I’m browsing the winter-net.
What’s the difference between a Christmas alphabet and the regular alphabet?
The Christmas alphabet has Noel.
What do you call a glove combined with a snake?
Smitten.
What month always asks questions and permission?
May!
Why did Dracula take cold medicine in winter? To stop his coffin.
What’s the ratio of a pumpkin’s circumference to its diameter?
Pumpkin Pi.
Why did the bucket bounce?
Because it was filled with spring water.
It's a-boat time for a holiday!
You're so beautiful, even the leaves fall for you.
What did the tree say to autumn? Leaf me alone.
At the baking competition in October, the chef said that he had eyes on the pies!
What is a frog’s favorite drink on a hot summer day?
Croak-o-cola.
Fall makes me g-leaf-full!
Dear Winter — I'm breaking up with you. Summer is hotter than you.
How do you know that it's too cold outside for a picnic?
You chip your tooth on the soup.
Why is the letter B so cold? Because it’s between the AC.
I feel pretty shore this is going to be the best summer yet.
What do you call a large colorful pile of leaves?
The Great Barrier Leaf.
Life is way better in sandals, and that's one opinion that I will never flip-flop on.
The most suitable way to bake a pie in autumn is to bake it to pie-fection!
What is red, white, and blue over winter break?
A sad candy cane.
What do you say when you want to break the ice with someone?
Ice to meet you!
Fall is coll-arding; it’s time to leave.
Autumn has given me some of my best memories. I am forever grate-fall for it.
Why go to the beach? I’d rather be by the ski-side.
Which monster plays the most April Fool’s jokes?
Prankenstein.
What’s the biggest difference between Thanksgiving and April Fool’s Day?
On one you’re thankful but on the other you’re prankful.
The aspiring comedian has an unbe-leaf-able collection of autumn jokes, but they are all falling flat.
September and October are considered to be the best months of the year, I say this from the b-autumn of my heart.
Make your own decisions this summer, don't give in to pier pressure.

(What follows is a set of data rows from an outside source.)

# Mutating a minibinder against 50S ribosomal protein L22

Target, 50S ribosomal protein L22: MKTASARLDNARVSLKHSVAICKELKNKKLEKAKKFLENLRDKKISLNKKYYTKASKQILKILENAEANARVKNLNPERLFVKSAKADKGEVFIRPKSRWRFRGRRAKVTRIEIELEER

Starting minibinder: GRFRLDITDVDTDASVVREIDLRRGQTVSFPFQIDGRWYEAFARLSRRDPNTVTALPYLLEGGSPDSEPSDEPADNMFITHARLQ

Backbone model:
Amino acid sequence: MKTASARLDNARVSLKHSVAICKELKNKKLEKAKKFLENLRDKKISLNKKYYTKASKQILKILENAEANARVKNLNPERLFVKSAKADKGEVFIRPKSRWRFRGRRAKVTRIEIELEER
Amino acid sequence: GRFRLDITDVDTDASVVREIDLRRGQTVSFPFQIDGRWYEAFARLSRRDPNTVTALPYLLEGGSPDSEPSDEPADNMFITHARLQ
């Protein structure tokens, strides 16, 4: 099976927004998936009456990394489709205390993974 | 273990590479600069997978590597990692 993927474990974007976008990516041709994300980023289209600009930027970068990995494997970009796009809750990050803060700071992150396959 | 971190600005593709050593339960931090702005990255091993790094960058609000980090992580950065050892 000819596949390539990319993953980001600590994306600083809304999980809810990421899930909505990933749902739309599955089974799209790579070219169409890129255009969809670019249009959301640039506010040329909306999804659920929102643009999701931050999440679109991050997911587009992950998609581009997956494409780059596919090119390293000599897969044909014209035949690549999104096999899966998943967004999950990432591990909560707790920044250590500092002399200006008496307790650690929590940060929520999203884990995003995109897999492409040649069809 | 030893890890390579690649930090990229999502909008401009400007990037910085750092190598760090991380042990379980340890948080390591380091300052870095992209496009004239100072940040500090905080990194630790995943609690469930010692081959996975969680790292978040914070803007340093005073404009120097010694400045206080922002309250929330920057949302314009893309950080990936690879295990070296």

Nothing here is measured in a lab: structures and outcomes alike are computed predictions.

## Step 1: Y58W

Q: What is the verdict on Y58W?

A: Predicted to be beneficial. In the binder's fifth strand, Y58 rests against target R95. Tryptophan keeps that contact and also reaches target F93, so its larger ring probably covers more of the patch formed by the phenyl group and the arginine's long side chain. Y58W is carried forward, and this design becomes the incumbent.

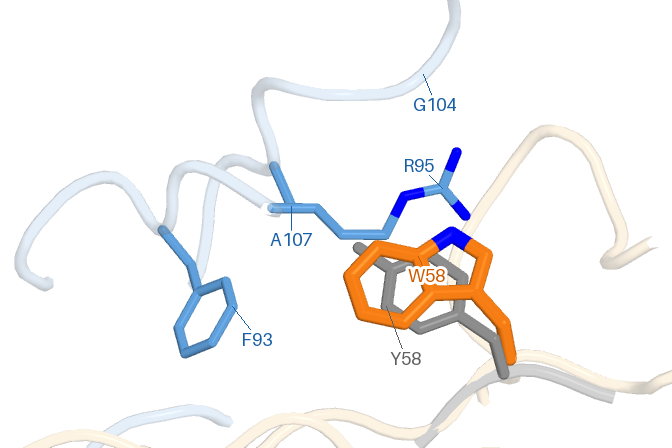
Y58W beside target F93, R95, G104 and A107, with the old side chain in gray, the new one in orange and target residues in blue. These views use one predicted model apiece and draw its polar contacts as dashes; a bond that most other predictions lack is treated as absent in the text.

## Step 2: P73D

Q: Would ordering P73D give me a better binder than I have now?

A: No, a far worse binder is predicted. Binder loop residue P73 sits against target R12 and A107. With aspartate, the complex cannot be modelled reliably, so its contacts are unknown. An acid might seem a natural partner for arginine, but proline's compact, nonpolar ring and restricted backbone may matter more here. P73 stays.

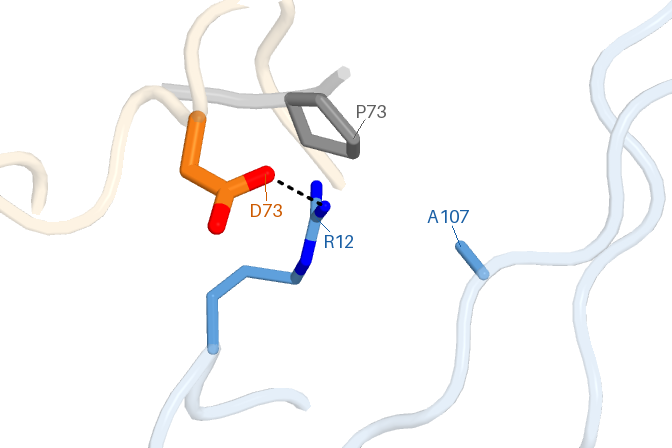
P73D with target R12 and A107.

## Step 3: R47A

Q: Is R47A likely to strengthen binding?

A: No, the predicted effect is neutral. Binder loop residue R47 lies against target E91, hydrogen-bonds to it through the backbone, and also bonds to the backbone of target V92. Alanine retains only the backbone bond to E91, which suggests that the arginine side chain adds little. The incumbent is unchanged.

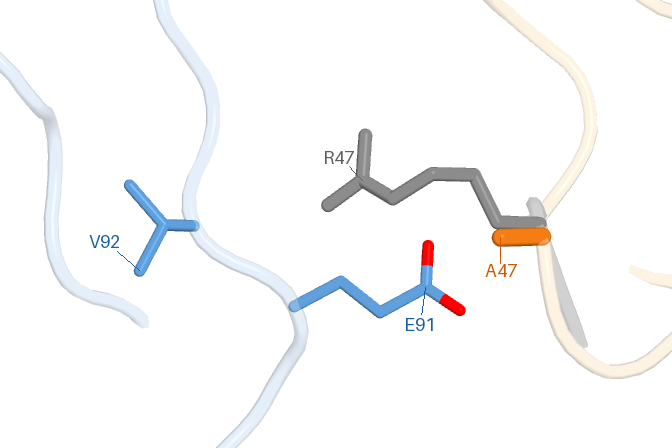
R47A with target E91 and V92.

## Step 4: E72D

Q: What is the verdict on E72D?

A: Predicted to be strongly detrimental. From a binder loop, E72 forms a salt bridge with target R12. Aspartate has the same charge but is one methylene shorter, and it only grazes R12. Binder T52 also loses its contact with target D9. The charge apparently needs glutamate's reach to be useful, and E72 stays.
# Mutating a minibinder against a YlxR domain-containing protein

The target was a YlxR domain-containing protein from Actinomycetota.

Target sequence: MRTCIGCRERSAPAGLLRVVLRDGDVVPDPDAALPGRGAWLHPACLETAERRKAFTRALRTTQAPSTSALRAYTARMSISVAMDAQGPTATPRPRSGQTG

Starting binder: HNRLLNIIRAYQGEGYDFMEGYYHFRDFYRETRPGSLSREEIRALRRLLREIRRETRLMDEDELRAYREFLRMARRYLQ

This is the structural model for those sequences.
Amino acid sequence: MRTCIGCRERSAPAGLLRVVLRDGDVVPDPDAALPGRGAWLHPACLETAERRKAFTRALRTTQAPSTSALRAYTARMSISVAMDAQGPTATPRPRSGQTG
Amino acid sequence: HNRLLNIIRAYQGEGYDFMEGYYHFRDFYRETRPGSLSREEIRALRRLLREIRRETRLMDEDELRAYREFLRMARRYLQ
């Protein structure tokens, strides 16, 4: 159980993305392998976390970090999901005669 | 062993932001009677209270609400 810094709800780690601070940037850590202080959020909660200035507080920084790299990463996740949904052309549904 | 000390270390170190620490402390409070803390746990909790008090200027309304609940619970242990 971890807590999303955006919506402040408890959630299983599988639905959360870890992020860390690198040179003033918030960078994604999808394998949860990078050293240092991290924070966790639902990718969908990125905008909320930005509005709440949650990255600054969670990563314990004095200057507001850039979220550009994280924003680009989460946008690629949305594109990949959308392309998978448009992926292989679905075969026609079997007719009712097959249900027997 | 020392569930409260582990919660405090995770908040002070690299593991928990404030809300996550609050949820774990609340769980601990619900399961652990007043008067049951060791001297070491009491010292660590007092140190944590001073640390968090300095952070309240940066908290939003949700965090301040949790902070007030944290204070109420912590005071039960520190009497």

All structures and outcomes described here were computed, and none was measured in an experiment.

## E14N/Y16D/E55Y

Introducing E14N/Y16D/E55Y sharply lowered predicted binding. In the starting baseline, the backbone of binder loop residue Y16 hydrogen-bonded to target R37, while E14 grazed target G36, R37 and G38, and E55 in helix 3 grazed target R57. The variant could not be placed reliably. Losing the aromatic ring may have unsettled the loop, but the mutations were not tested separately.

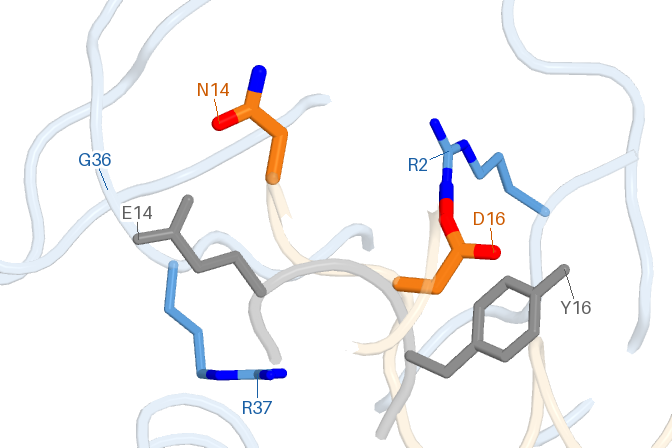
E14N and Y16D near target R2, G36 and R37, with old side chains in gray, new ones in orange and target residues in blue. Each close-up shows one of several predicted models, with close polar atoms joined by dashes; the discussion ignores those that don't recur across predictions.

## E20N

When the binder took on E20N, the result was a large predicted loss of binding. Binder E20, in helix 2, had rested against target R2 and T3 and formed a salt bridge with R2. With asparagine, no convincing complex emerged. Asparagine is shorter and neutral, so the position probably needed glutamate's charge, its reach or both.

As autumn came, the leaves started greeting each other by saying, "Hay there!"
Snow joke, the weather is horrible today!
If snowmen can’t ride bicycles, tricycles, or unicycles, what can they ride?
Icicles!
The couple who married during autumn lived apple-ly ever after!

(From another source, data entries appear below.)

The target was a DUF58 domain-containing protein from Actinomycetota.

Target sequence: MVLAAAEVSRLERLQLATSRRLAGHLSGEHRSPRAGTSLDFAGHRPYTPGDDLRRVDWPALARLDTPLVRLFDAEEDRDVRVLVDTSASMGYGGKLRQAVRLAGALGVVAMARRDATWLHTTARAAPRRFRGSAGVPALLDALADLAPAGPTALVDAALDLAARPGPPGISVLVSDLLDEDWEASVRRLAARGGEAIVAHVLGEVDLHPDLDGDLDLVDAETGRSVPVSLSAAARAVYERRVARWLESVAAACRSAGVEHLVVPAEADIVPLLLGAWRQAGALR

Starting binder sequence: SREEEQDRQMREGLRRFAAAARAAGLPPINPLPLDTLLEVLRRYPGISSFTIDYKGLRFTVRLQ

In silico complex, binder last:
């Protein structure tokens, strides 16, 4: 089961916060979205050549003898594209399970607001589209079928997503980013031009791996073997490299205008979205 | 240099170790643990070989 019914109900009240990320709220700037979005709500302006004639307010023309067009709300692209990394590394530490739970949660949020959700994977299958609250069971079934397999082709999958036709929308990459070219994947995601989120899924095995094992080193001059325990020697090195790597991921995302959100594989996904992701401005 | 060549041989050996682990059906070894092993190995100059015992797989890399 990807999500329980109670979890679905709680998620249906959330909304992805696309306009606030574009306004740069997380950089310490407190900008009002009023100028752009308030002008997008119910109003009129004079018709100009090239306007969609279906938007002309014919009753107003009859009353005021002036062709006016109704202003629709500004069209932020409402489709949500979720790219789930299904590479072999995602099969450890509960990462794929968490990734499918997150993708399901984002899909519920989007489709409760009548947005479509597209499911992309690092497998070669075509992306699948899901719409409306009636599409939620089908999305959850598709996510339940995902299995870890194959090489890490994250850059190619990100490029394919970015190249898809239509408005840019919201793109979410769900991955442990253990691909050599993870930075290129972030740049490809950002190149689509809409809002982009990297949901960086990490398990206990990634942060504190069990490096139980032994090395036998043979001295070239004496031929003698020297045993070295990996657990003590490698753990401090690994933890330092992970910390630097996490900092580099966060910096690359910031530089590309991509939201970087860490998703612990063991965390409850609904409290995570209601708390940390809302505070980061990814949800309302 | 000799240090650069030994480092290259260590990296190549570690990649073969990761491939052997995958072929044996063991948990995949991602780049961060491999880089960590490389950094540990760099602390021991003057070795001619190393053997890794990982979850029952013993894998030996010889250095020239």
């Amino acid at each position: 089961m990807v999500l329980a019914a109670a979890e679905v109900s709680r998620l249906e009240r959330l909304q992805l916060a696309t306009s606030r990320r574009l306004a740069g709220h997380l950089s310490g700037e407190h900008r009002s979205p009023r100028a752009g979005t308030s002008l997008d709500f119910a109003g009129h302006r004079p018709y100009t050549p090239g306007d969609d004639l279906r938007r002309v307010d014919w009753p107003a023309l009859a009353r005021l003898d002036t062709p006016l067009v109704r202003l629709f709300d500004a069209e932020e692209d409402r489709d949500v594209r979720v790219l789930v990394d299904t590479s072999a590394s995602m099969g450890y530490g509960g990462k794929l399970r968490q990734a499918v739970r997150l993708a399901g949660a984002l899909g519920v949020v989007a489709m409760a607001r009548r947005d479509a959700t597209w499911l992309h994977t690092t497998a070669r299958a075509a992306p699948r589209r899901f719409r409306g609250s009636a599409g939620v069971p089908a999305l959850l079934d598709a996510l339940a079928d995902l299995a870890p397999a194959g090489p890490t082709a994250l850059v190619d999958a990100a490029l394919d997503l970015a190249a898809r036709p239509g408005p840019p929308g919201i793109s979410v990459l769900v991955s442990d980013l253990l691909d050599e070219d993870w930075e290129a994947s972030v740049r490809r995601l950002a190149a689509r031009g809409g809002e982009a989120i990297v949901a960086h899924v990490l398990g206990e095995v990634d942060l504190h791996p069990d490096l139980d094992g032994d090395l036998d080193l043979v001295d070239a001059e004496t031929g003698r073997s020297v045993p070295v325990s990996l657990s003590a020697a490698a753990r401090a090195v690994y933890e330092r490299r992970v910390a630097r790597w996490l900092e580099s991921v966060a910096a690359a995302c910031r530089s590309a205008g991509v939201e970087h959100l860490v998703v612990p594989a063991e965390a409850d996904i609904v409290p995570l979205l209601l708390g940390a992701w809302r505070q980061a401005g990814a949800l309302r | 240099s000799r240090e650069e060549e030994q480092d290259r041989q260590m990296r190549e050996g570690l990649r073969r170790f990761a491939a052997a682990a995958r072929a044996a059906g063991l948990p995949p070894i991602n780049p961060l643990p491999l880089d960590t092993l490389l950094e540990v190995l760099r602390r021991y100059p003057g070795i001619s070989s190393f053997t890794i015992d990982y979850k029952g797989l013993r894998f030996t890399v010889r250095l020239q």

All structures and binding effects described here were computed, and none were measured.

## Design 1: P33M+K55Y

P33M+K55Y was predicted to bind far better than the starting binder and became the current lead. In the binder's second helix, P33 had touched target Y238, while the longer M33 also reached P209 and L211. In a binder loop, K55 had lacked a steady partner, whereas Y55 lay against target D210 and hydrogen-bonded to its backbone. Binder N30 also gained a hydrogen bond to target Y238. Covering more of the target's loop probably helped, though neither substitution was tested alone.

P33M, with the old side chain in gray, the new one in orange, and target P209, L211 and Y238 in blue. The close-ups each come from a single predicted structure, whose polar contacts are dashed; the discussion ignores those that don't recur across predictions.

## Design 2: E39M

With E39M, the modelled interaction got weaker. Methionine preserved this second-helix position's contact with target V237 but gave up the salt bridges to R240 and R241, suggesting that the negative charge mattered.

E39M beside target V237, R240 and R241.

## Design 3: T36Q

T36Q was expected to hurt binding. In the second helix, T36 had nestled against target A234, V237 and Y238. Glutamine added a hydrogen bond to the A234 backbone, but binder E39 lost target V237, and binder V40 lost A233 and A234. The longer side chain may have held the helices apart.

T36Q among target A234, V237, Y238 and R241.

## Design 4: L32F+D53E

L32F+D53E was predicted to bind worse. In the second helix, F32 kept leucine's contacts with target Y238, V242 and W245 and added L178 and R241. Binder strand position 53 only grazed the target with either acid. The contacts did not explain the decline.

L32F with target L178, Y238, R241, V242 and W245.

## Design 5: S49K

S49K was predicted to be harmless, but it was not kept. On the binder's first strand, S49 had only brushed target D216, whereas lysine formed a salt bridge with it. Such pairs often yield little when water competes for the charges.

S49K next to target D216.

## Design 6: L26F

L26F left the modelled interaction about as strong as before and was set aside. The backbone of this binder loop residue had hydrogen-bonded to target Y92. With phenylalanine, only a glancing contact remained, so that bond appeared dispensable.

Why does Foghorn Leghorn take it slow when April rolls around?
Because he’s no spring chicken!
Fall leaves whenever winter knocks on the door.
What’s the difference between Spring Break and Summer Break?
Jumping on the bed won’t make a Summer Break.
Should you plant flowers in any month besides April?
May as well!
What do you call ten arctic hares hopping backward through the snow?
A receding hare line.
Why did the detectives suddenly appear at the concert at the beach?
Something fishy was going on.
For his birthday, the snowman wants a cake with lots of icing on it.
Oh autumn, please don't ever leaf me again.
What did the pig say on a hot summer’s day?
I’m bacon!
In the magazine polls held this fall, Autumn was declared as the cutest season because it's awwwtumn!
I was cracking some lame fall puns when my friend commented, "Gosh, you are acorny person!"
Which country do sheep go on vacation? The Baaa-hamas.
What’s the difference between spring rolls and summer rolls?
Seasoning.
The snowman's favorite side dish is iceberg salad.
Summer's over; it's time to chill.
When winter comes, this town turns into an iceburg.